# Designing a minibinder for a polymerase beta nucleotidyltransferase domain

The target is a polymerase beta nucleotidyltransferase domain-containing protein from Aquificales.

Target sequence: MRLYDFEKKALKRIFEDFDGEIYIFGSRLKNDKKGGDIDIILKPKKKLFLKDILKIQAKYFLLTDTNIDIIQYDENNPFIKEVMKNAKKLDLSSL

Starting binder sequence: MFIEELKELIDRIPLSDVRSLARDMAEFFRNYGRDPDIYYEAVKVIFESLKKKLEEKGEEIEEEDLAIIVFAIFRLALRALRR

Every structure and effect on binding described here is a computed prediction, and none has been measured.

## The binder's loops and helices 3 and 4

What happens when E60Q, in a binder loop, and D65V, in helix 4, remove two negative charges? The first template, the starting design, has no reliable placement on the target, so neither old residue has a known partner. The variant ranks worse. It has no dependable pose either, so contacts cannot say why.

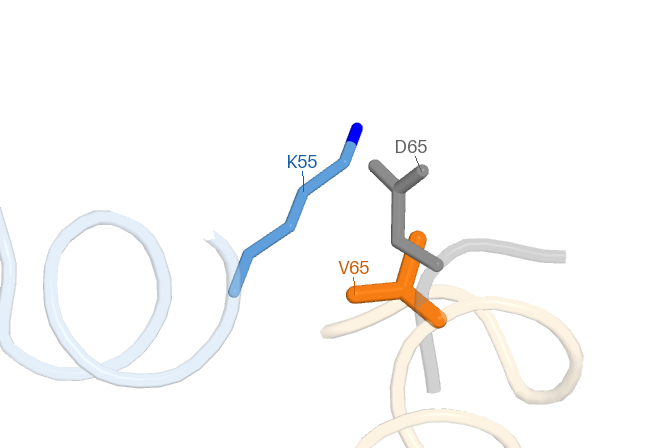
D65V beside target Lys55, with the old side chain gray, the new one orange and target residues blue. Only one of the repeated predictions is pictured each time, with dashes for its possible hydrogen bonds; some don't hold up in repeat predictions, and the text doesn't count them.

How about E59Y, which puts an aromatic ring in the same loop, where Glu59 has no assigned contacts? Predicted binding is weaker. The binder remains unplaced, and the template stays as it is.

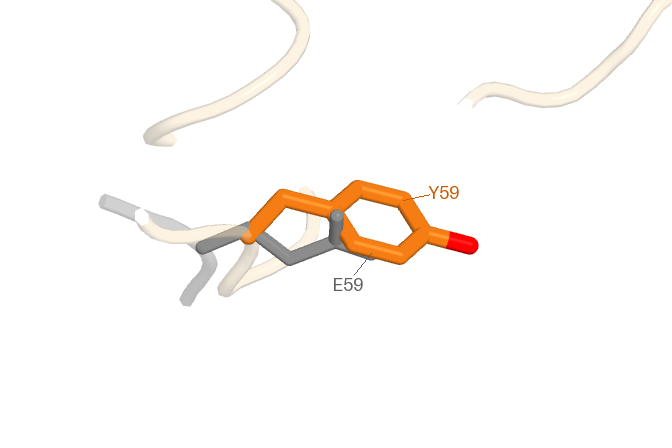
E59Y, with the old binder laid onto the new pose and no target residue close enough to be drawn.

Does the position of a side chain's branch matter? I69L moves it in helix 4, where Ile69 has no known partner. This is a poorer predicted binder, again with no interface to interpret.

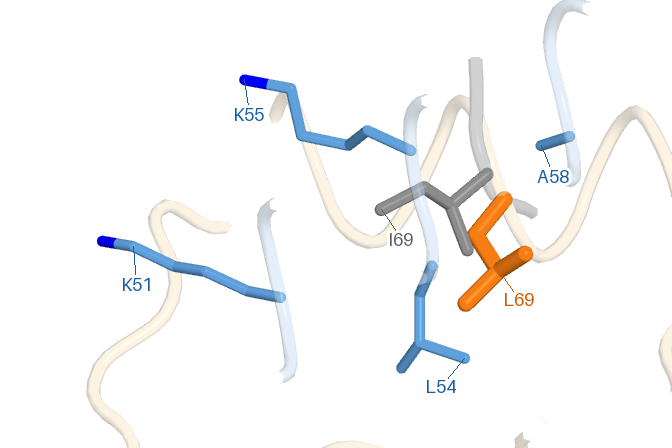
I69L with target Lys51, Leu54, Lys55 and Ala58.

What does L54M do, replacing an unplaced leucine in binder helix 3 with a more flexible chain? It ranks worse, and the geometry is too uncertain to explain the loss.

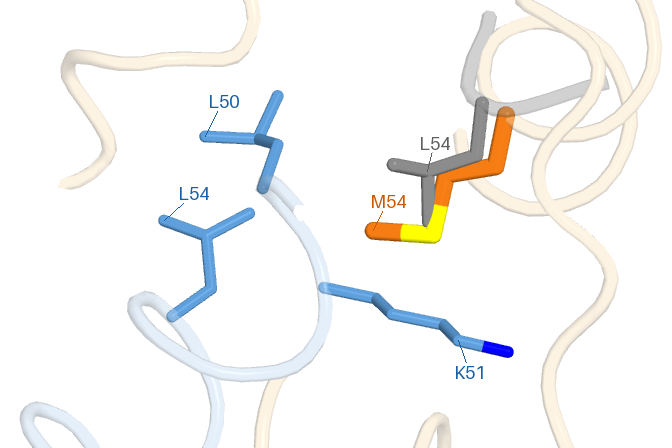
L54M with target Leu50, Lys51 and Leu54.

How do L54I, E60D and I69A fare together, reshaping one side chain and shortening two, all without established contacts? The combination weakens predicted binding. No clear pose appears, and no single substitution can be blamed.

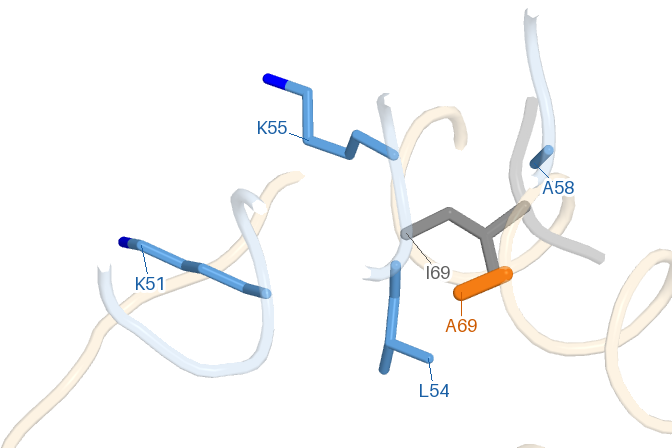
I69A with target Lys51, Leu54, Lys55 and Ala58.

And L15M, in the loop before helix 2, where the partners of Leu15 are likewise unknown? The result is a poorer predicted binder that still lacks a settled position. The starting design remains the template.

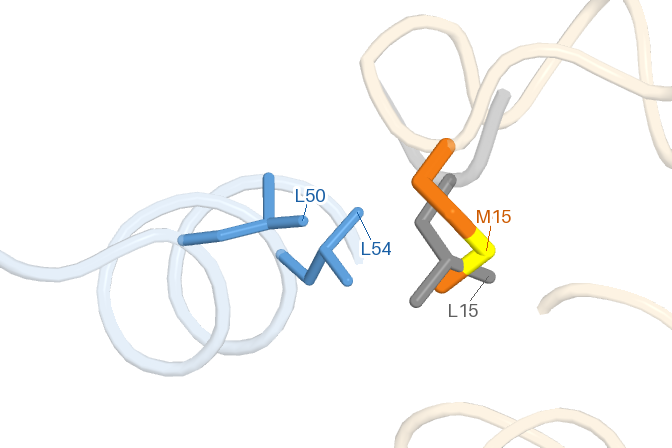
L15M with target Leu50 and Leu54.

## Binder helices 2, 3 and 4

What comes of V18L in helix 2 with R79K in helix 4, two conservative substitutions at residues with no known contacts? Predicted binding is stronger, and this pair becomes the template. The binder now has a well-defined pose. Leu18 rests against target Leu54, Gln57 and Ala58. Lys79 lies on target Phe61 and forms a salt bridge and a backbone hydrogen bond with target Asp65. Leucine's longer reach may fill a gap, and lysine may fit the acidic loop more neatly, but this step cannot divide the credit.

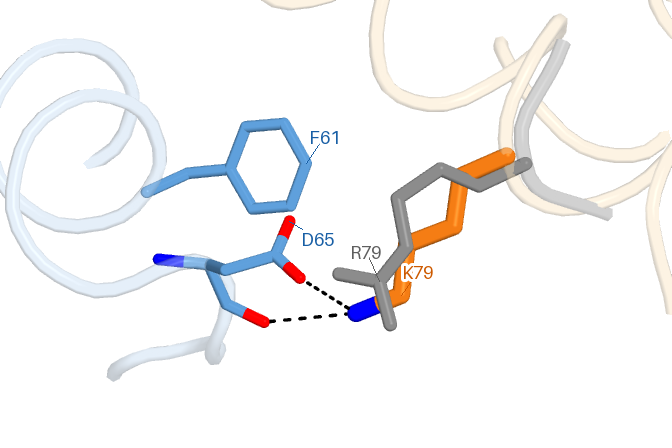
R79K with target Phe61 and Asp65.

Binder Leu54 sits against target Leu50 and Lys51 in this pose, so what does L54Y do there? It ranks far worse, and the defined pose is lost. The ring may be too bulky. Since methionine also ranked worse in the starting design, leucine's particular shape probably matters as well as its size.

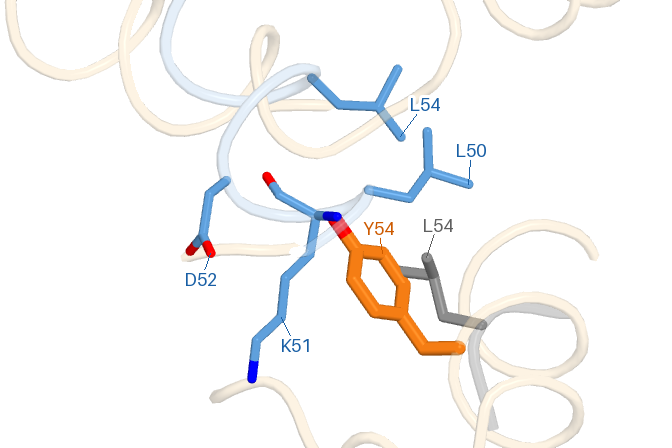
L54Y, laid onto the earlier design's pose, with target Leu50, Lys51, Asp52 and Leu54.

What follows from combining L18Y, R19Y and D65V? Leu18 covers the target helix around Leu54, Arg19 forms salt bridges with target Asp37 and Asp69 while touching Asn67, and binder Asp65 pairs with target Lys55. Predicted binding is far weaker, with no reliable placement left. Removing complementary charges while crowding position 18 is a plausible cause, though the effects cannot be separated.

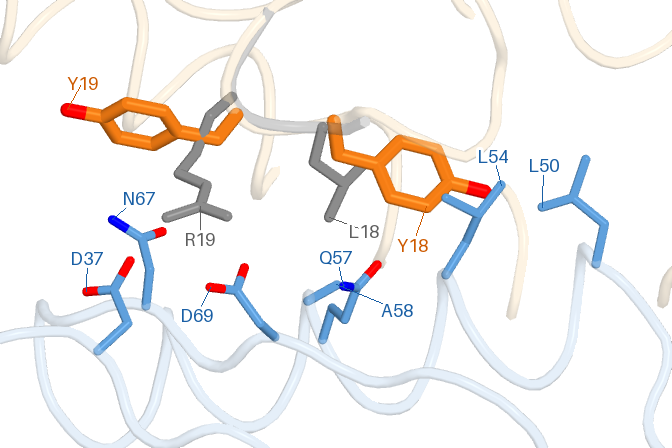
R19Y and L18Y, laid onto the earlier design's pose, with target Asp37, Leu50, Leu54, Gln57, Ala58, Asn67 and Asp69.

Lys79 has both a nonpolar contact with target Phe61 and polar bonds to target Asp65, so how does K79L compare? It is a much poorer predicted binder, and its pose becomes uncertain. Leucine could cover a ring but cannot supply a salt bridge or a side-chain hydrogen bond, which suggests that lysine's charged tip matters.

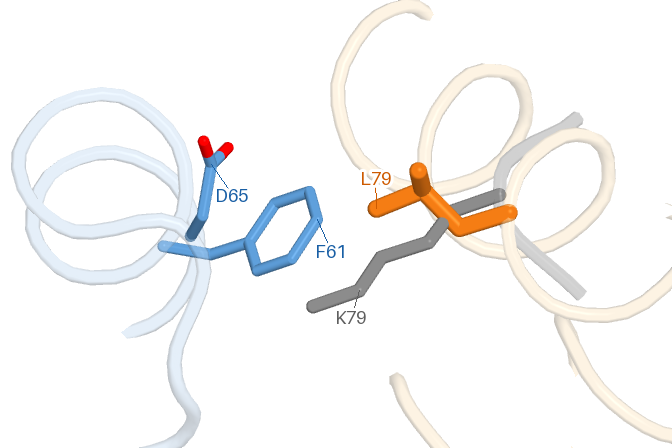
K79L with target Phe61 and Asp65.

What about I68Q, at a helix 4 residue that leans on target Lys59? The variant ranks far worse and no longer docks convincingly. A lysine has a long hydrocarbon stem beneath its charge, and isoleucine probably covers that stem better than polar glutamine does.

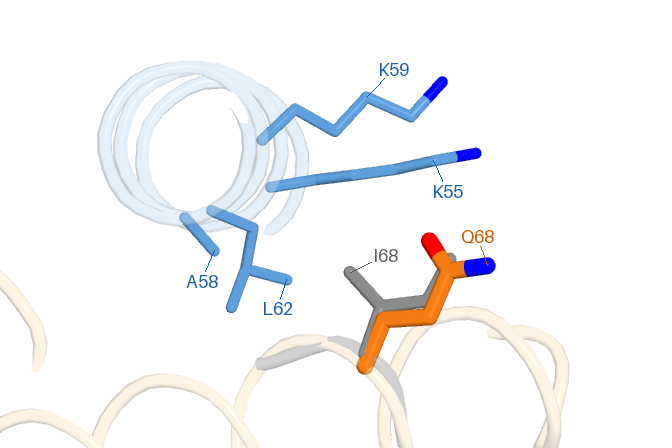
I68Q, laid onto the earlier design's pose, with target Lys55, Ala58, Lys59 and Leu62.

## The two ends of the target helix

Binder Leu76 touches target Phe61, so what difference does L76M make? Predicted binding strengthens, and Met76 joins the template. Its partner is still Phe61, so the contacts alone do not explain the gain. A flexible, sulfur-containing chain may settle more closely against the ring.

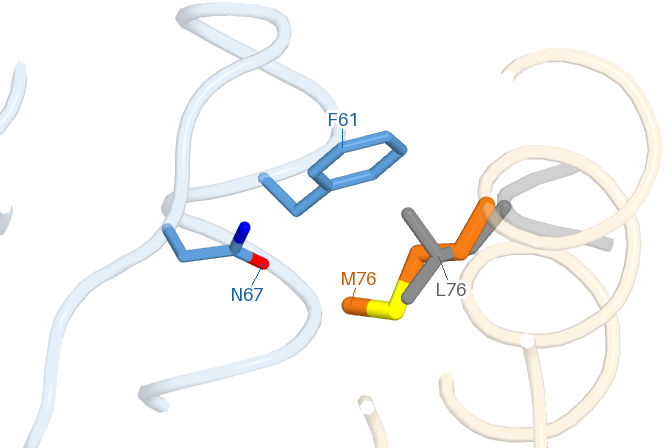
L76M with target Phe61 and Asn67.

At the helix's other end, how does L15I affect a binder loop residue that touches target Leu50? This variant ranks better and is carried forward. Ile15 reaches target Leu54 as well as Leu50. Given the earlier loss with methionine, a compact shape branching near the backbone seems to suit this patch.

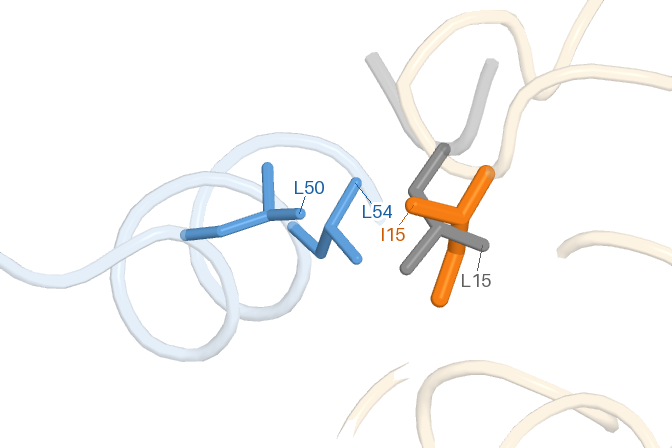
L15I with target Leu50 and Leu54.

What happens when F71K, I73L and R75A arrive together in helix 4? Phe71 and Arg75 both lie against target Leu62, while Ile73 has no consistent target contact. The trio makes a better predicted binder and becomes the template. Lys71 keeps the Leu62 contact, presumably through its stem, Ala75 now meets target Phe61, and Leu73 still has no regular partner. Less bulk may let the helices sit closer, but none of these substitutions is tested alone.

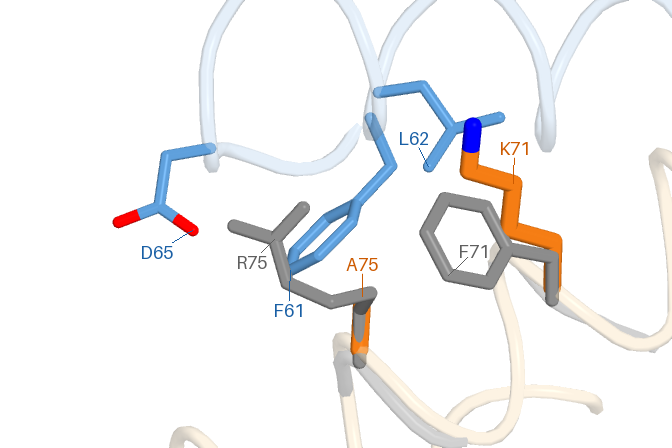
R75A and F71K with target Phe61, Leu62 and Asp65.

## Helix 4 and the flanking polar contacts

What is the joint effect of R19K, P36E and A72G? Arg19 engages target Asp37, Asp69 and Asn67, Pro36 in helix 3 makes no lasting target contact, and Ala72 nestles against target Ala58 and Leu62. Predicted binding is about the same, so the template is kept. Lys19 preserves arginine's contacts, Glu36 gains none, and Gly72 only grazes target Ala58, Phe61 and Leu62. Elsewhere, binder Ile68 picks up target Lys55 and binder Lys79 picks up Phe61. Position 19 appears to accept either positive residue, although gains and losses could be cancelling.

━━━━━━━━━━━━━━━━━━━━━━━━━━━━━━

## [Directions for this task]
Copy the lines above exactly. Start with the line containing "## The two ends of the target helix", end with the line containing "Binder Leu76 touches", and include both.

## [Response to the exercise]
## The two ends of the target helix

Binder Leu76 touches target Phe61, so what difference does L76M make? Predicted binding strengthens, and Met76 joins the template. Its partner is still Phe61, so the contacts alone do not explain the gain. A flexible, sulfur-containing chain may settle more closely against the ring.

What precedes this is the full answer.